Go over the listing that follows and work out how many lines have the string "three"; reply with the number by itself.

- [GIVEN DATA]:
--- START ---

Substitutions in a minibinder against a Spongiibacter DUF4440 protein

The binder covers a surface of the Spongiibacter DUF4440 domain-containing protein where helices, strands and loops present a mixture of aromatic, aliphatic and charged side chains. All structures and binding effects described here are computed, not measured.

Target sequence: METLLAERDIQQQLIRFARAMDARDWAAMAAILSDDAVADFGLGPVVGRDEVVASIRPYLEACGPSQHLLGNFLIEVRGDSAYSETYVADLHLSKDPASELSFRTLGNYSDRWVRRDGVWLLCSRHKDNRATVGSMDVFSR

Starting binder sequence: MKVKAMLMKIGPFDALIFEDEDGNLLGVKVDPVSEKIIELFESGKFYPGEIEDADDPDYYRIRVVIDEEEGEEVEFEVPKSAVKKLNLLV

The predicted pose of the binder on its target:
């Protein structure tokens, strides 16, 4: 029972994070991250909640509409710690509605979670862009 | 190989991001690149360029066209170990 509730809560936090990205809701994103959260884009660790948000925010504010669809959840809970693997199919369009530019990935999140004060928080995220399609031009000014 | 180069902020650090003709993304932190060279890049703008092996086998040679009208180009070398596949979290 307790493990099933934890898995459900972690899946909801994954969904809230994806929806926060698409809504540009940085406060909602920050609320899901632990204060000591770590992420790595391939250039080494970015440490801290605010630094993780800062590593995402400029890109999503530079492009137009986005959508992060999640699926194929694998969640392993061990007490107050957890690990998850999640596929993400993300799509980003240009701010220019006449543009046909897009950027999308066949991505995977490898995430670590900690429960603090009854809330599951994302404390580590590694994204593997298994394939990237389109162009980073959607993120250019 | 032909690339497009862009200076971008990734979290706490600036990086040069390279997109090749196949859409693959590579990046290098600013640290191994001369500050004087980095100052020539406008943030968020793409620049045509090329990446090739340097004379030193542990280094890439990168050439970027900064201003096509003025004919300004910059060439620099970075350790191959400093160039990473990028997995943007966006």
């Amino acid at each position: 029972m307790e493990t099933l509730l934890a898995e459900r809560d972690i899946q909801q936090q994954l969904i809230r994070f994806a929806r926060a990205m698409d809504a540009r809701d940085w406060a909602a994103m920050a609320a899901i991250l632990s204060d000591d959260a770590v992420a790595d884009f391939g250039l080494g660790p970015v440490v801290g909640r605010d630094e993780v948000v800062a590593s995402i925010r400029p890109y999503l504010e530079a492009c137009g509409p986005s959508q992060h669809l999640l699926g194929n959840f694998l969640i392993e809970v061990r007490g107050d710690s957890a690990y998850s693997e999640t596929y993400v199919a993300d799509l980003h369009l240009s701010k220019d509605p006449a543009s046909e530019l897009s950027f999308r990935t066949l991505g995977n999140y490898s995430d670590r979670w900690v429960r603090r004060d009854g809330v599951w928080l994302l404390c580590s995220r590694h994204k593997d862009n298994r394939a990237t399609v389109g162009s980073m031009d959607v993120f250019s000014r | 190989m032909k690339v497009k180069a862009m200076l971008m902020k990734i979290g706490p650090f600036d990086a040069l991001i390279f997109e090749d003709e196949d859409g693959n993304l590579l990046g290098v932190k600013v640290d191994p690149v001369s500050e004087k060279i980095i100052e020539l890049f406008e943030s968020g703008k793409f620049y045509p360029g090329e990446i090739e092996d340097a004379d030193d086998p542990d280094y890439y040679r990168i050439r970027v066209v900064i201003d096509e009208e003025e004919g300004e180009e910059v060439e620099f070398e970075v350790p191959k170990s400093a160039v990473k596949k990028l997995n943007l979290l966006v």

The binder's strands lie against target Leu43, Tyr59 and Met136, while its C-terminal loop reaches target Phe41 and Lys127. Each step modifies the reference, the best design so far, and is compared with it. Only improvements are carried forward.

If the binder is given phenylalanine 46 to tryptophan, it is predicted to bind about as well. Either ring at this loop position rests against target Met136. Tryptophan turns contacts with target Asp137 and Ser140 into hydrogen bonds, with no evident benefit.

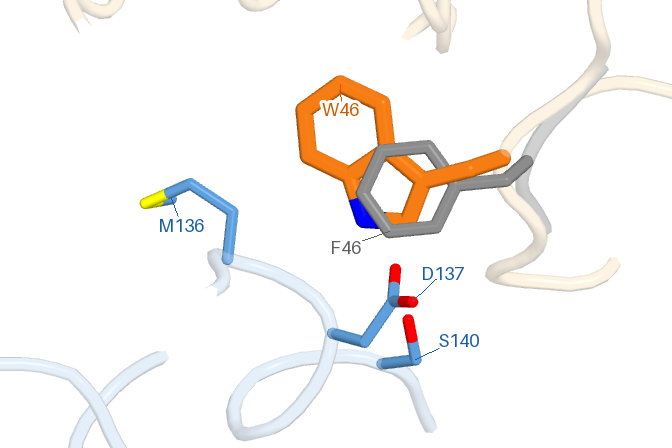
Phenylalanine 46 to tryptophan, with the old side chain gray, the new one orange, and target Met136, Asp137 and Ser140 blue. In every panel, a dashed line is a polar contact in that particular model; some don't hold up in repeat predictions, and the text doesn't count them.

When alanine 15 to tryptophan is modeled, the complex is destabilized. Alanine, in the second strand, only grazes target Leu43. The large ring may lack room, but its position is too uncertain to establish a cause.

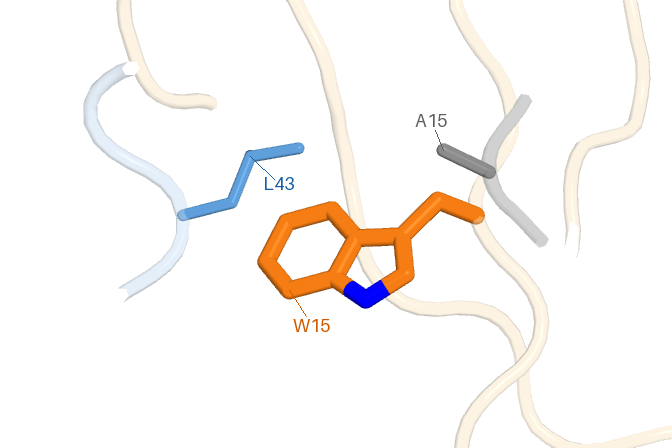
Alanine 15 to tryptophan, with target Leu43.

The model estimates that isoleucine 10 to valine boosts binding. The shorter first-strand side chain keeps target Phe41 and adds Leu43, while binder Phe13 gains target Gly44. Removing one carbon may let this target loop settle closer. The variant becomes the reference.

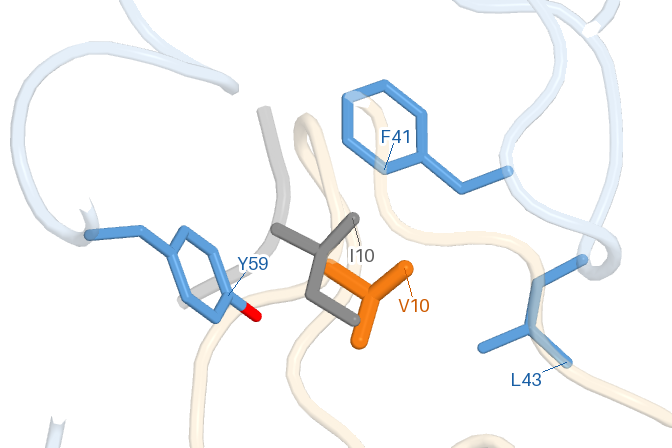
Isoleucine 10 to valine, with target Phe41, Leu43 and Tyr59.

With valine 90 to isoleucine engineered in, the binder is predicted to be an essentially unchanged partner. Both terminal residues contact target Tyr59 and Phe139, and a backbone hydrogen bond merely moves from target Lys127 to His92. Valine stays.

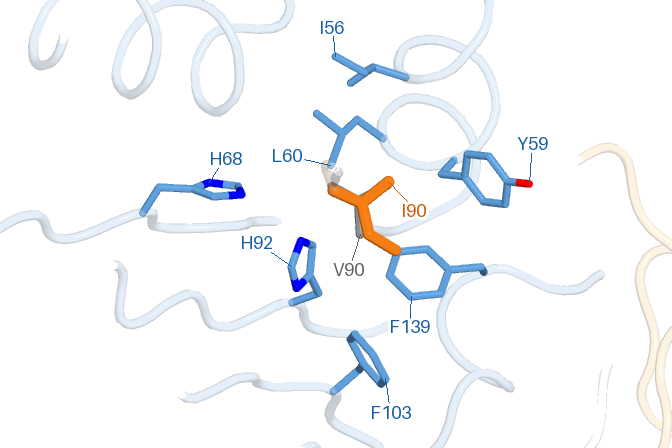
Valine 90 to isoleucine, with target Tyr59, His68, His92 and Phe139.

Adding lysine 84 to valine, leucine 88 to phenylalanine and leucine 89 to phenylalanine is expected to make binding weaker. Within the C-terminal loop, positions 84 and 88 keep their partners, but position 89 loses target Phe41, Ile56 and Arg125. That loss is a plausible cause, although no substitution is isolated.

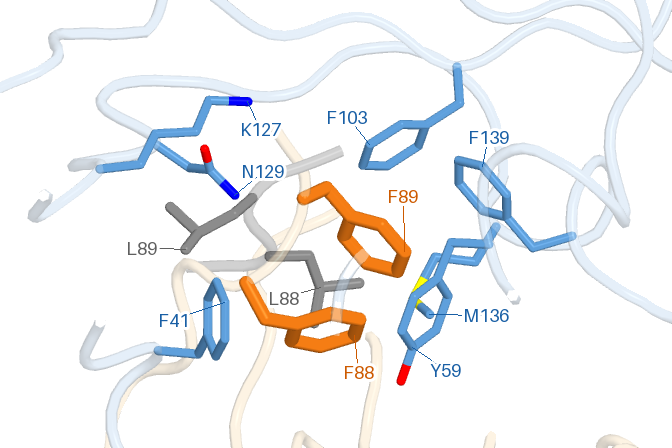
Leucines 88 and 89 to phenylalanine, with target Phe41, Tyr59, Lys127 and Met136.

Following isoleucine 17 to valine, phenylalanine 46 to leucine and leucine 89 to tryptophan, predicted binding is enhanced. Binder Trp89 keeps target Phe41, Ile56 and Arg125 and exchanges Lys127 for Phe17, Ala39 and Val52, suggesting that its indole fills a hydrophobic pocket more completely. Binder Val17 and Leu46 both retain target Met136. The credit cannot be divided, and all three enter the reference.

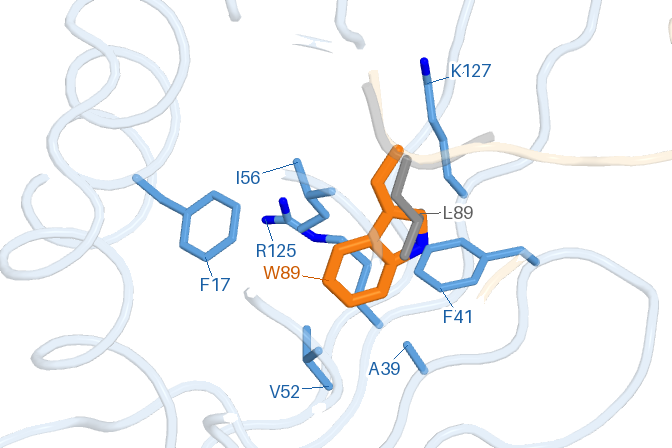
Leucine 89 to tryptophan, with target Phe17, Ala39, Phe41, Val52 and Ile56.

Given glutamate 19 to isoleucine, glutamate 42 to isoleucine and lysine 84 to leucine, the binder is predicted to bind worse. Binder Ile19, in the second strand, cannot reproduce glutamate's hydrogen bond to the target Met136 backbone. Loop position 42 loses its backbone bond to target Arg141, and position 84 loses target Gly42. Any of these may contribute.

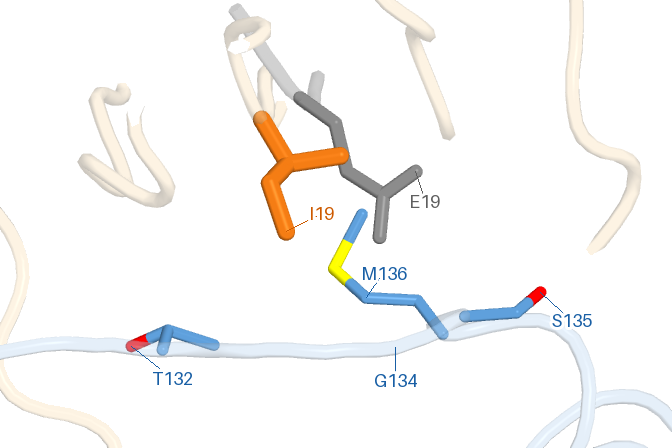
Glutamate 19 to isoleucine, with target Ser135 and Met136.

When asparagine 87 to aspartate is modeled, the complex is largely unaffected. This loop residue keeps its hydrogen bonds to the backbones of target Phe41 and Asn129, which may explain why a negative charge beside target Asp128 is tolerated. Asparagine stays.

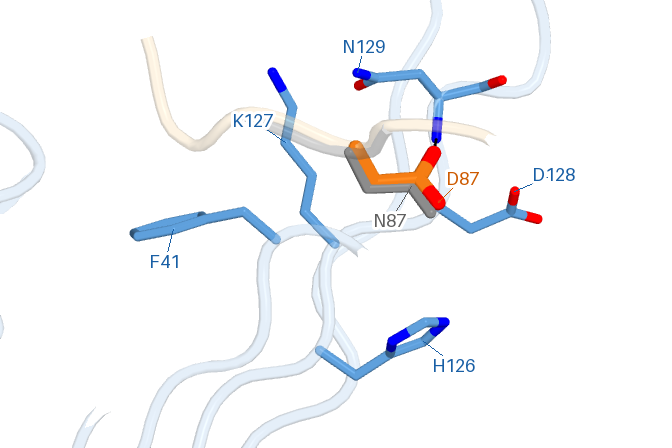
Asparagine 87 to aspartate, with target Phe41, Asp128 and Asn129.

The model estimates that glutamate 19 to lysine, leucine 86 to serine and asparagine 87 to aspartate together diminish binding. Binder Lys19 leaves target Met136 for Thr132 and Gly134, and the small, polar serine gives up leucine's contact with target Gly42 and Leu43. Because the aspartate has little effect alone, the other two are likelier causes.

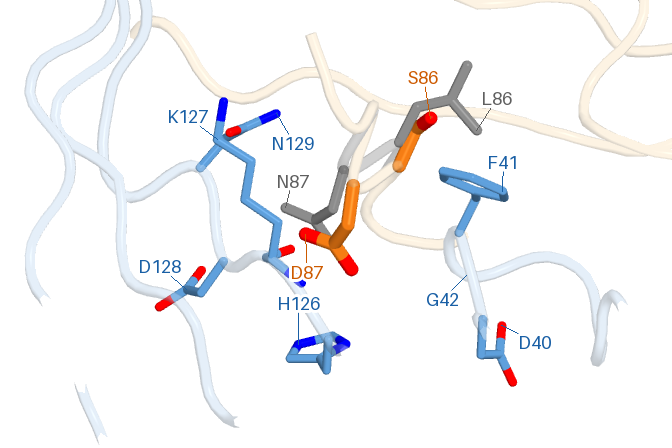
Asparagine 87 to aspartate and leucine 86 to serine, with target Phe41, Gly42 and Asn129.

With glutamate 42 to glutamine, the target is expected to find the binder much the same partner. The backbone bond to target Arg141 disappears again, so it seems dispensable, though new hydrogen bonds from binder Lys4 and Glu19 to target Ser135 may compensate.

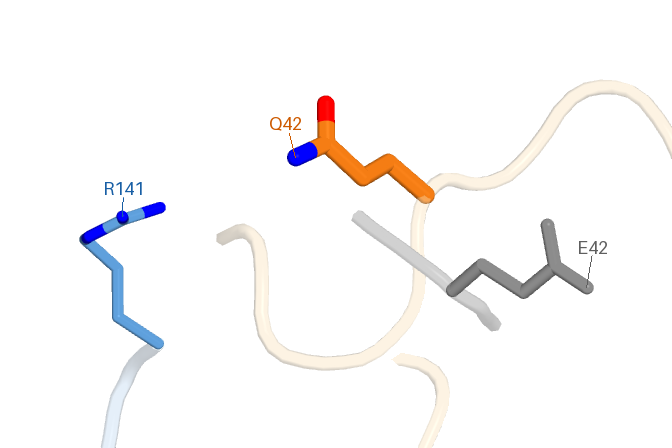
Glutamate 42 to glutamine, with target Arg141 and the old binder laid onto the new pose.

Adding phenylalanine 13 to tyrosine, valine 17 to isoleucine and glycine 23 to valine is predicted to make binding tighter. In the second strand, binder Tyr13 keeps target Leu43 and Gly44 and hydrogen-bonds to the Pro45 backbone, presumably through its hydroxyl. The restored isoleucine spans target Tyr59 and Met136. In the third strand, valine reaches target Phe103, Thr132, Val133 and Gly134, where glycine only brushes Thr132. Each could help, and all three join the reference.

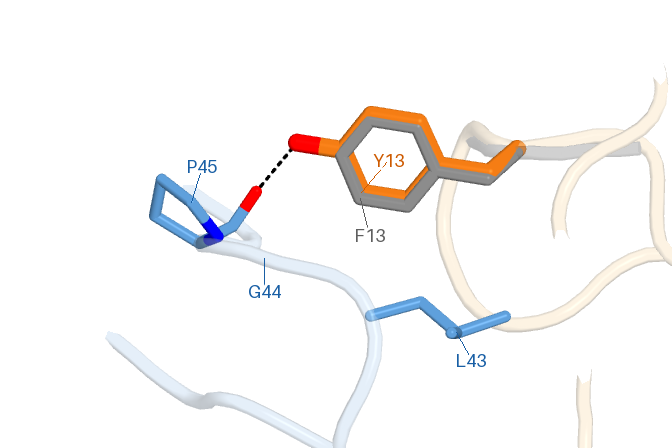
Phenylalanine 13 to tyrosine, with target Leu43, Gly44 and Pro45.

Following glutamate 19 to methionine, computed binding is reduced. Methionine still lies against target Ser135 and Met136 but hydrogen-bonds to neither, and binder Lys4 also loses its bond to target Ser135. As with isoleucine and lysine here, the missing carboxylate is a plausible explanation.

--- END ---

- [ANSWER TO THE EXERCISE]:
2